There have been a great number of biographies of G.K. Chesterton published in the last quarter of a century. Some have been dismal; some have been informative and entertaining; some have been standard fare. In almost every case, Chesterton’s overriding interest and commitment to Distributism, expressed in books like The Well and the Shallows and The Outline of Sanity, as well as in G.K.’s Weekly, is dealt with either by near complete silence or by “apologizing” for G. K.’s supposed lack of political correctness and parodying his political and social point of view. The fact remains, however, that G.K.C. had a thorough-going world view which was wholly compatible with his Catholicism but which, at the same time, was accessible to anyone who was concerned with the human person and his welfare, with the community, with the need for justice, equity and political integrity, and for a new arrangement of society whereby the Common Good was found by seeking the good of the Common Man.

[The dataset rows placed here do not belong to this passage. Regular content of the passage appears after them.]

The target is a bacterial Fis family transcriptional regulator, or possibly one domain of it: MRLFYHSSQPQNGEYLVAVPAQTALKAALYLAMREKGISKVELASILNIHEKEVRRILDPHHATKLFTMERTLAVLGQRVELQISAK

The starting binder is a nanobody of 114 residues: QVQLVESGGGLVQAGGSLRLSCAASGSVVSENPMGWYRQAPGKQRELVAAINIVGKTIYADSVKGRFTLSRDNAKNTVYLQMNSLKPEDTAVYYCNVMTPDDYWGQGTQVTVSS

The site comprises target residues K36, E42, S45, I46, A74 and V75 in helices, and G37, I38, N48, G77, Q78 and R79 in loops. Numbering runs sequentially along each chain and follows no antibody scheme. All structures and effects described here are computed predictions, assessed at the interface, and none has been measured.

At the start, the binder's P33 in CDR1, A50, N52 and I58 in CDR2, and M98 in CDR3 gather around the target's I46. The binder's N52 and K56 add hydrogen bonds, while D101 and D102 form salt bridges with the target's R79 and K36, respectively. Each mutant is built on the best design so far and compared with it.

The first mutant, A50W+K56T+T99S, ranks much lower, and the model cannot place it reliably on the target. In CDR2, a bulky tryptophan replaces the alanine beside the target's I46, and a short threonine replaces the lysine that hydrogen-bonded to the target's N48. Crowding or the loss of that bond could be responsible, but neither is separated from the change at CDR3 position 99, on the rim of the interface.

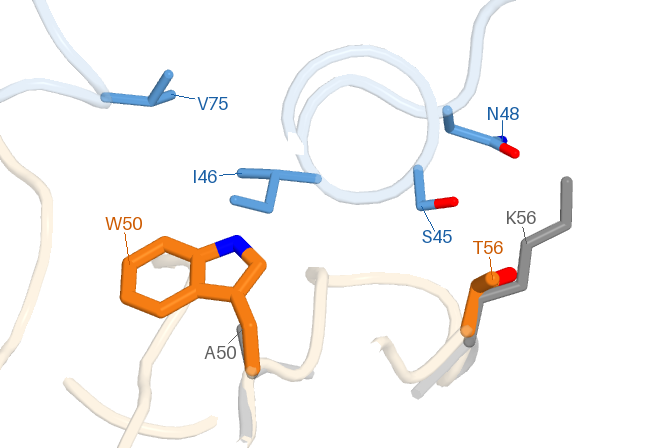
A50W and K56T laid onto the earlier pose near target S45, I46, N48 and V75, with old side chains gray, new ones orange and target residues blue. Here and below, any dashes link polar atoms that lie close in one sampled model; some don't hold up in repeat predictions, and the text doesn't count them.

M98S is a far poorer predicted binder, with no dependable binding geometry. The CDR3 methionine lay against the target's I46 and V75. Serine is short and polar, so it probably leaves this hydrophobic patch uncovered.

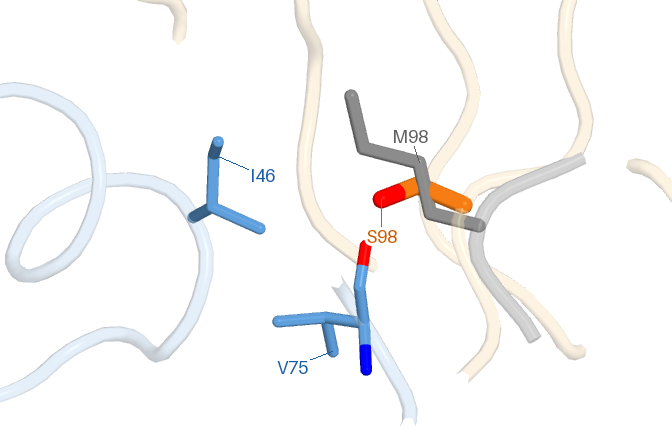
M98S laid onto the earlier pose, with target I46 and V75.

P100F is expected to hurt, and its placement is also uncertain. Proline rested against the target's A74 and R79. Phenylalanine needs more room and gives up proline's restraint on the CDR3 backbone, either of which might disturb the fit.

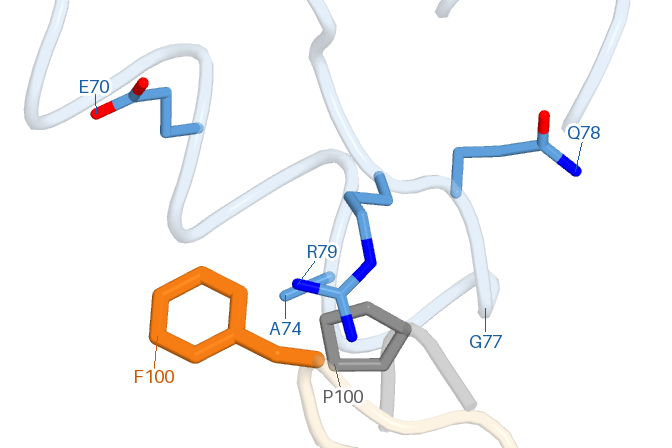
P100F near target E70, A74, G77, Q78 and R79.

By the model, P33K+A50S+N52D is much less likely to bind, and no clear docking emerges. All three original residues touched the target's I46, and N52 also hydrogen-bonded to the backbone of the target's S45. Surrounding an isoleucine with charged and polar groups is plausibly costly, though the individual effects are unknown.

Never-before published in book form, but only serialized in a small journal during the paper-shortage years of the 1940s in England, this short biography by Harold Robbins, one of Chesterton’s provincial co-workers, who remained an active Distributist all his life, rights this wrong by telling the Distributist story of Chesterton from first-hand experience. It demonstrates that Chesterton did not seek a literary crown from “respectable society,” but sought to make society respectable through giving justice to all. Chesterton felt that political debate, political writing, and political campaigning and activity were of the essence to one of the great loves of his life: England. Chesterton was a Catholic patriot, a man of integrity and one who sacrificed time, money, health and reputation in order to advance the cause of England, the Common Man, and the Church. Robbins’ biography is neither definitive nor all-encompassing. But what it does do is arranged, against a background of generally known facts, a whole galaxy of unknown facts which change one’s view of Chesterton in a most radical way. No one can claim to “know” G.K.C. until he has read and digested the contents of this small but important work.
The new introductions by the world’s two leading Chestertonians are simply the icing on this already substantial, unique, and engrossing cake.